§ **ABOUT THIS EXERCISE**
State, as a bare number, how many lines below contain "lies".

§ **SUPPLIED RECORDS**
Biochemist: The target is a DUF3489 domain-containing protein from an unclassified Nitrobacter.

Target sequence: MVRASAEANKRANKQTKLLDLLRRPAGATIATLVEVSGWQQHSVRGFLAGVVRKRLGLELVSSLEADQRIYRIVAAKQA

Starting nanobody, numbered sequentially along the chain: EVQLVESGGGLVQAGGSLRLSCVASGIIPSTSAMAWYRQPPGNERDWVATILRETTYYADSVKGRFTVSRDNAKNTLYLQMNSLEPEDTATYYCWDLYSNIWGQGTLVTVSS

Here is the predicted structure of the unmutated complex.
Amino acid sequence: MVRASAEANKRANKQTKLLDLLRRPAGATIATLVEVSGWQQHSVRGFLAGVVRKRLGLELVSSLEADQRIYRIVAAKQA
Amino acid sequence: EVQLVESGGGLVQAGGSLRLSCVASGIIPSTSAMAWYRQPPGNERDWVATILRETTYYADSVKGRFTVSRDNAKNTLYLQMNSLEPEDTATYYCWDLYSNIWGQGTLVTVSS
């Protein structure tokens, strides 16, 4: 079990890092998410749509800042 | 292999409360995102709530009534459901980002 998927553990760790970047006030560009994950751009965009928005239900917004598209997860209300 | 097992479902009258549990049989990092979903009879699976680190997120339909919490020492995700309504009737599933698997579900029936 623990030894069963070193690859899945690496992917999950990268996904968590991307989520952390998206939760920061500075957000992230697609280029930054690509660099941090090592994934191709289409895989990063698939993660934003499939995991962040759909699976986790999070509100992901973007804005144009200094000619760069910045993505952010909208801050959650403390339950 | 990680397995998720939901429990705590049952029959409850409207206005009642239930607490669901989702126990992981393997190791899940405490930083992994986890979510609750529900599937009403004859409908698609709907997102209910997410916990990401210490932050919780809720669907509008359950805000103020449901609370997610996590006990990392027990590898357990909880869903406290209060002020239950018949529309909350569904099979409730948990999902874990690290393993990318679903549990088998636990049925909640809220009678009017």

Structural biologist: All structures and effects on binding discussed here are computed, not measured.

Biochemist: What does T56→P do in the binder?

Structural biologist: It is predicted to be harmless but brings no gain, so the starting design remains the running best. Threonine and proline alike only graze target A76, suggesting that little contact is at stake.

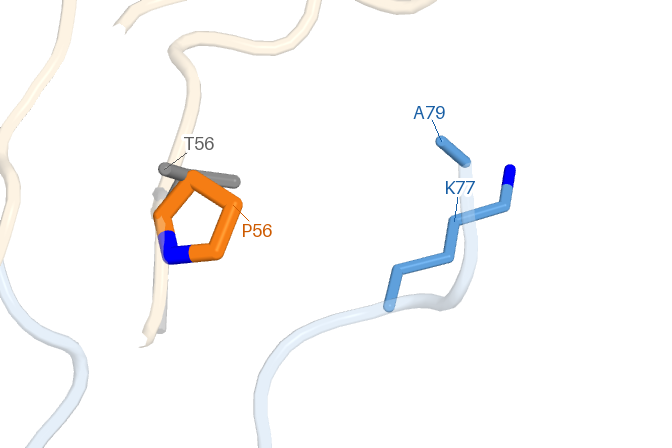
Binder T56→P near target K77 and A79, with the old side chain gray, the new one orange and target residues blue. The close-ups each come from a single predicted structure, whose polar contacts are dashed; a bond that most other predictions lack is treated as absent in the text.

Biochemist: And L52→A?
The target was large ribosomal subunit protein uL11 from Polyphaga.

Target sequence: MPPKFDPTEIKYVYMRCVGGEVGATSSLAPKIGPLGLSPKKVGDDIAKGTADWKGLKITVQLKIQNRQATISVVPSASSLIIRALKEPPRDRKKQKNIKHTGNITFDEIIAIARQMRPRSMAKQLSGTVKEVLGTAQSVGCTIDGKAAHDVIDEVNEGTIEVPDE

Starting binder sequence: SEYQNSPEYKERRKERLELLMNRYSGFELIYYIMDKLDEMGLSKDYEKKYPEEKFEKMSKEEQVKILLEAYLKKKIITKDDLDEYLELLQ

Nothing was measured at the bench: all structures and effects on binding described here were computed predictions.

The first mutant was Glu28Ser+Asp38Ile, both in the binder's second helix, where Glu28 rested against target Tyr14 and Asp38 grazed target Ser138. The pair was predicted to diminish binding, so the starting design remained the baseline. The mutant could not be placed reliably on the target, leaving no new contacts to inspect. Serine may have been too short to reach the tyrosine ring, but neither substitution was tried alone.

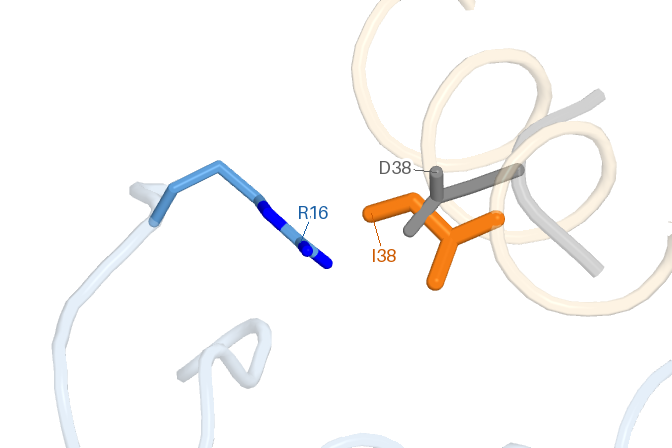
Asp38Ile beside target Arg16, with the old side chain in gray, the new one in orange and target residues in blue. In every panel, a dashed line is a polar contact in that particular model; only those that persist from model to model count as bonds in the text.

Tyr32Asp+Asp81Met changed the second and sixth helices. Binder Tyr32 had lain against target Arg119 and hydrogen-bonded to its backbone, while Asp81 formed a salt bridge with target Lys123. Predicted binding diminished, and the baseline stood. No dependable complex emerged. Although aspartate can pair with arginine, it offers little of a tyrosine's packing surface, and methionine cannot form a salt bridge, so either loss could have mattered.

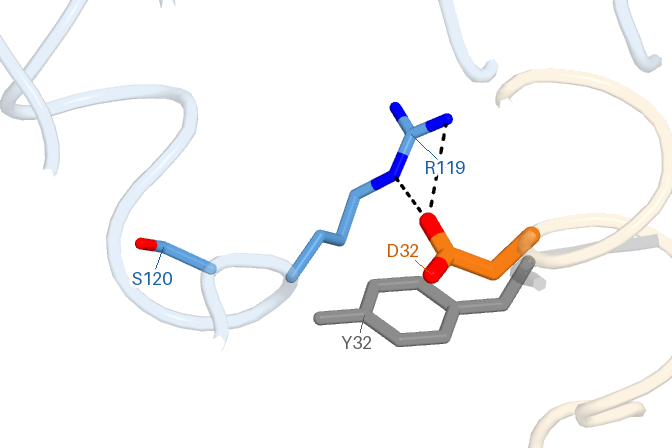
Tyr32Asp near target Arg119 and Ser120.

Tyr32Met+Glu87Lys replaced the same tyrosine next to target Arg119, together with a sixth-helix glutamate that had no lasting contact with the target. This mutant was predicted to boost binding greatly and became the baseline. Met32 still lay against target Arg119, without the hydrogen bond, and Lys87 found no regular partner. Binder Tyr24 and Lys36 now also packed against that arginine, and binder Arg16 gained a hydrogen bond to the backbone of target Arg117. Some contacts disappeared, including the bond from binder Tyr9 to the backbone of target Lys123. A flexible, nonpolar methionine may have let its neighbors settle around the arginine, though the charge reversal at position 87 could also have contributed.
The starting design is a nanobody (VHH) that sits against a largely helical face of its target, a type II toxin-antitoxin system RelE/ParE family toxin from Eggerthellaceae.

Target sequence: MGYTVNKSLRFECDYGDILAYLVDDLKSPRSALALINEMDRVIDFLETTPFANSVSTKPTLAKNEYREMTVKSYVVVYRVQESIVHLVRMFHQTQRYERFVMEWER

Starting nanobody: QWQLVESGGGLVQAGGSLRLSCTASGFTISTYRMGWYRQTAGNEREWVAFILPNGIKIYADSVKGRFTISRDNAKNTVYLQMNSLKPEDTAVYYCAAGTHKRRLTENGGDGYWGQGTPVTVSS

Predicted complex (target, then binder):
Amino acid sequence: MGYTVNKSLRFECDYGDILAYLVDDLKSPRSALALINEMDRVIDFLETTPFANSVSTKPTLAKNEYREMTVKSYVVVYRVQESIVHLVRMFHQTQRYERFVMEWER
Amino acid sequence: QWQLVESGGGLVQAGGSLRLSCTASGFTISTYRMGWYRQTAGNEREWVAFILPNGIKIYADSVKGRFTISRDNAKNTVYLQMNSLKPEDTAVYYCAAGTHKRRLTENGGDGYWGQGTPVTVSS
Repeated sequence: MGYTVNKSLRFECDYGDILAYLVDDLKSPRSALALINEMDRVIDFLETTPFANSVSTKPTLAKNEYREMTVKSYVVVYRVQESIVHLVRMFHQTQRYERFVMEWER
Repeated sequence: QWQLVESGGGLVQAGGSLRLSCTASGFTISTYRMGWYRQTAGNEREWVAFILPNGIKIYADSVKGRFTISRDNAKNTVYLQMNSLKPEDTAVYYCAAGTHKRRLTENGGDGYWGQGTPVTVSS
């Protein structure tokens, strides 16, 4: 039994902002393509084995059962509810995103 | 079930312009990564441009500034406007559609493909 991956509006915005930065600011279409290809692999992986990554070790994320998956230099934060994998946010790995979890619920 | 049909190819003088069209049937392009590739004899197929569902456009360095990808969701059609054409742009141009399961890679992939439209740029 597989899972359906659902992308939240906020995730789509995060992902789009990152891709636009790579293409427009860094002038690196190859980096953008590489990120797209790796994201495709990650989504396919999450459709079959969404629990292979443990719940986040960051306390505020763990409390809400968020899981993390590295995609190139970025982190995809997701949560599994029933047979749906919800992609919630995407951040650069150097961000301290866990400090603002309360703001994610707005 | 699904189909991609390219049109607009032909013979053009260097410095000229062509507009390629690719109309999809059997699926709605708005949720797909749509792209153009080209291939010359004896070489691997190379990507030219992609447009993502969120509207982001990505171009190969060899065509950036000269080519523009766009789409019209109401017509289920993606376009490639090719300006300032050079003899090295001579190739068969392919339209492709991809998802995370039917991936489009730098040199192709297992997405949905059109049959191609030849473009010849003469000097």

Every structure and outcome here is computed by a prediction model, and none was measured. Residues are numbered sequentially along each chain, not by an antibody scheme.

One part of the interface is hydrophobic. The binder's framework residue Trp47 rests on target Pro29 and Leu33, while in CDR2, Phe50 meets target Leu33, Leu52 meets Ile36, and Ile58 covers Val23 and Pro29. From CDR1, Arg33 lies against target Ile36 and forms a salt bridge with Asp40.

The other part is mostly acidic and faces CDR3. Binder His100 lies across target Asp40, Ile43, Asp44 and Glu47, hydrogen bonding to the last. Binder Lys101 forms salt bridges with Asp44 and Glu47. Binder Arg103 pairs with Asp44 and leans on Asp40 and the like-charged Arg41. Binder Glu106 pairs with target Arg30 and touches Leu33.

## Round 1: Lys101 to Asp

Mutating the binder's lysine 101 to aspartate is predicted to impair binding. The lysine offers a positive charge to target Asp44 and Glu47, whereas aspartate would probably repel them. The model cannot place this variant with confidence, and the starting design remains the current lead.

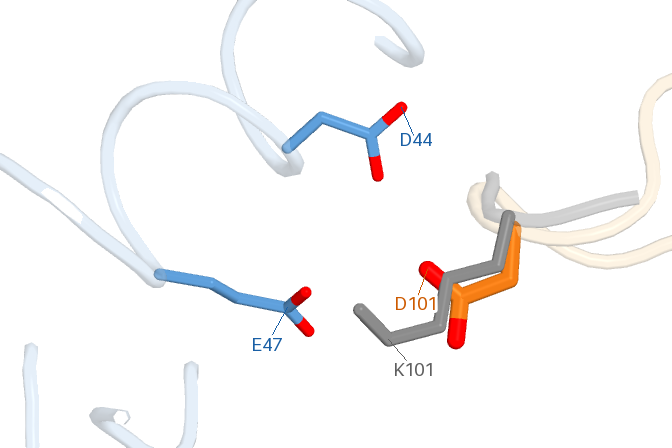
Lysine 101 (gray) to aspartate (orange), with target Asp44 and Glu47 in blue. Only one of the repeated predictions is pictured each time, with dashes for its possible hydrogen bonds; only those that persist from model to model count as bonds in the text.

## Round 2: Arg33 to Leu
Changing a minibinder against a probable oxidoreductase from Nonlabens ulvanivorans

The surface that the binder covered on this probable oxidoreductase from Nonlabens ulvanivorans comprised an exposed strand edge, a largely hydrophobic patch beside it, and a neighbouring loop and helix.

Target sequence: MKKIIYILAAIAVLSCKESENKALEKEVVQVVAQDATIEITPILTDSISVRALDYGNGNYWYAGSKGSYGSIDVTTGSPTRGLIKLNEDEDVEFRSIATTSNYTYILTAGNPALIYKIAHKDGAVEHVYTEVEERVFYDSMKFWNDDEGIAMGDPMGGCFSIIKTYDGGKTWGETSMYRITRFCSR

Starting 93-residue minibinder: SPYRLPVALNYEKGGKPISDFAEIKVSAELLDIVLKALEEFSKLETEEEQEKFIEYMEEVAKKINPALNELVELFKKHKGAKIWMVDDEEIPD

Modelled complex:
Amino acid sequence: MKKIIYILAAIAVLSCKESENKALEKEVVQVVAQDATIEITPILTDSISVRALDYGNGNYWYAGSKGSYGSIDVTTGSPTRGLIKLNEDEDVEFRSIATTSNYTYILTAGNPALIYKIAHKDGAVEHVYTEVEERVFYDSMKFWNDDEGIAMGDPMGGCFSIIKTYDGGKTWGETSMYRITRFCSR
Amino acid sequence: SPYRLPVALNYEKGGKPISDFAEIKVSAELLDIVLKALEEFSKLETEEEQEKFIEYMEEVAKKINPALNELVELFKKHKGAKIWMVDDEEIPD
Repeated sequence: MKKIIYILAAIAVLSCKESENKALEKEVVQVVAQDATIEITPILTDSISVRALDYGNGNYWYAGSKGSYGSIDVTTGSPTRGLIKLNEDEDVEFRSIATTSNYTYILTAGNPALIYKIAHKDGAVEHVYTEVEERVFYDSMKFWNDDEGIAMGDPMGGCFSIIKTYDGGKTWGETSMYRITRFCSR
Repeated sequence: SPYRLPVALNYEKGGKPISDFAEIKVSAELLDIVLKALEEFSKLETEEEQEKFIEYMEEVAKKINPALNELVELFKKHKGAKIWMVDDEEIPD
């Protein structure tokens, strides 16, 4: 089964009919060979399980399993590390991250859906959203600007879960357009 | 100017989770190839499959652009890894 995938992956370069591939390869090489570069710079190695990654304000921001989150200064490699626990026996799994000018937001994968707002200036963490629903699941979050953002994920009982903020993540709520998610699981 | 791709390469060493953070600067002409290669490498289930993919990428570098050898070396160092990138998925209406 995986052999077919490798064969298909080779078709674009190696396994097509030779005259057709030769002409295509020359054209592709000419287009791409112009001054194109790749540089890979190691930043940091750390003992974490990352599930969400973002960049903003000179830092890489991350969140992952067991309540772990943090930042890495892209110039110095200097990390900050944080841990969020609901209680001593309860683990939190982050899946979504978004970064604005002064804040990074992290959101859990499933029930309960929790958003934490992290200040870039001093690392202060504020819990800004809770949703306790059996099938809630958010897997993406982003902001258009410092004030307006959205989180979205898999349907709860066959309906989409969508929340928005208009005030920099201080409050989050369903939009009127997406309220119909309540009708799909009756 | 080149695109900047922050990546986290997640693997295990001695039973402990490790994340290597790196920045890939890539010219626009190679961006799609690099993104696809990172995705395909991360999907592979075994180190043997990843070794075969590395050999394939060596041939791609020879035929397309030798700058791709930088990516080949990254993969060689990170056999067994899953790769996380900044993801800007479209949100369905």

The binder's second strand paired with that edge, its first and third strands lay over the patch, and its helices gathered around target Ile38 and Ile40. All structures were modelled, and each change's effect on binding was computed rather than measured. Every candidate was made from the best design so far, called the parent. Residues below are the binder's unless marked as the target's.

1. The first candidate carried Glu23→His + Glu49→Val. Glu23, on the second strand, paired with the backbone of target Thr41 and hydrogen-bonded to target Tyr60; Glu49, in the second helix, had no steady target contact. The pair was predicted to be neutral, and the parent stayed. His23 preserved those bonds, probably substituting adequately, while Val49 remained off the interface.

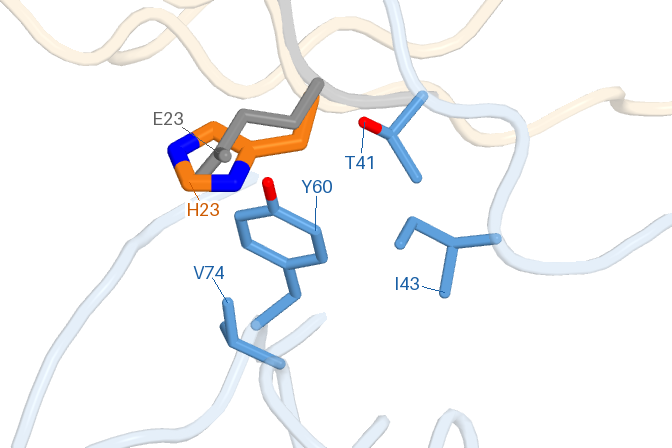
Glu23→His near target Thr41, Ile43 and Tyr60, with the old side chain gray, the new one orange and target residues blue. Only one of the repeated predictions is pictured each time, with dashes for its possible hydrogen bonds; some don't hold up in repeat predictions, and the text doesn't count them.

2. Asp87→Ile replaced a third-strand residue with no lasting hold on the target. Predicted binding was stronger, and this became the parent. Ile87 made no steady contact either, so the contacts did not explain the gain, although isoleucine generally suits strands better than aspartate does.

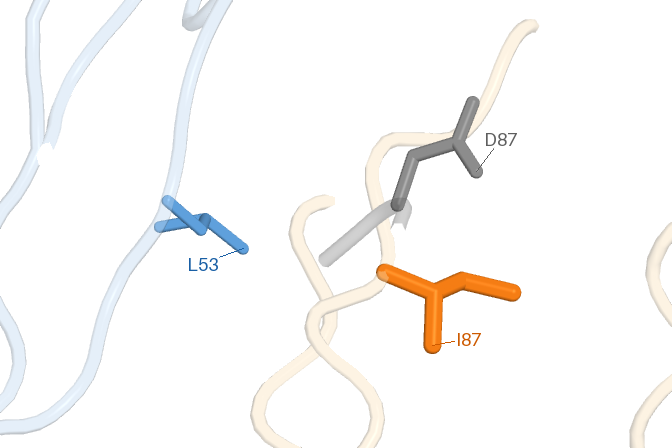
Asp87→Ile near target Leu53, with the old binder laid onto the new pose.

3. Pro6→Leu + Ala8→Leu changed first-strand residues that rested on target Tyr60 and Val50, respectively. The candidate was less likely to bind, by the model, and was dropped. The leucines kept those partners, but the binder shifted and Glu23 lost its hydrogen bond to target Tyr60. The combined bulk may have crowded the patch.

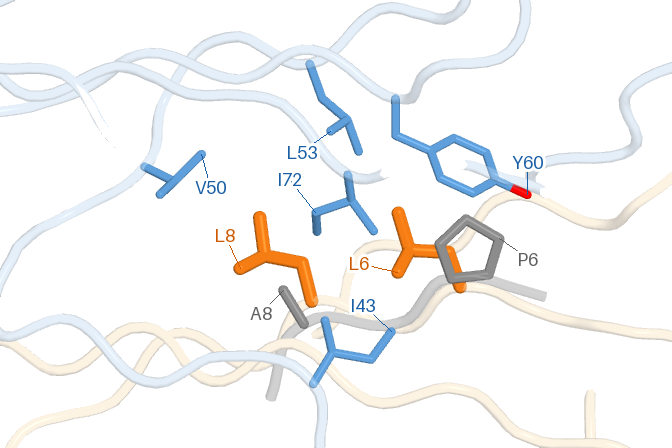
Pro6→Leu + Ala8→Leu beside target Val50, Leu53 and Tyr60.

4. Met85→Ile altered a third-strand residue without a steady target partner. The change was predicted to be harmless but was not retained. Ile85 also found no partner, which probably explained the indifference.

§ **SOLUTION TO THE EXERCISE**
2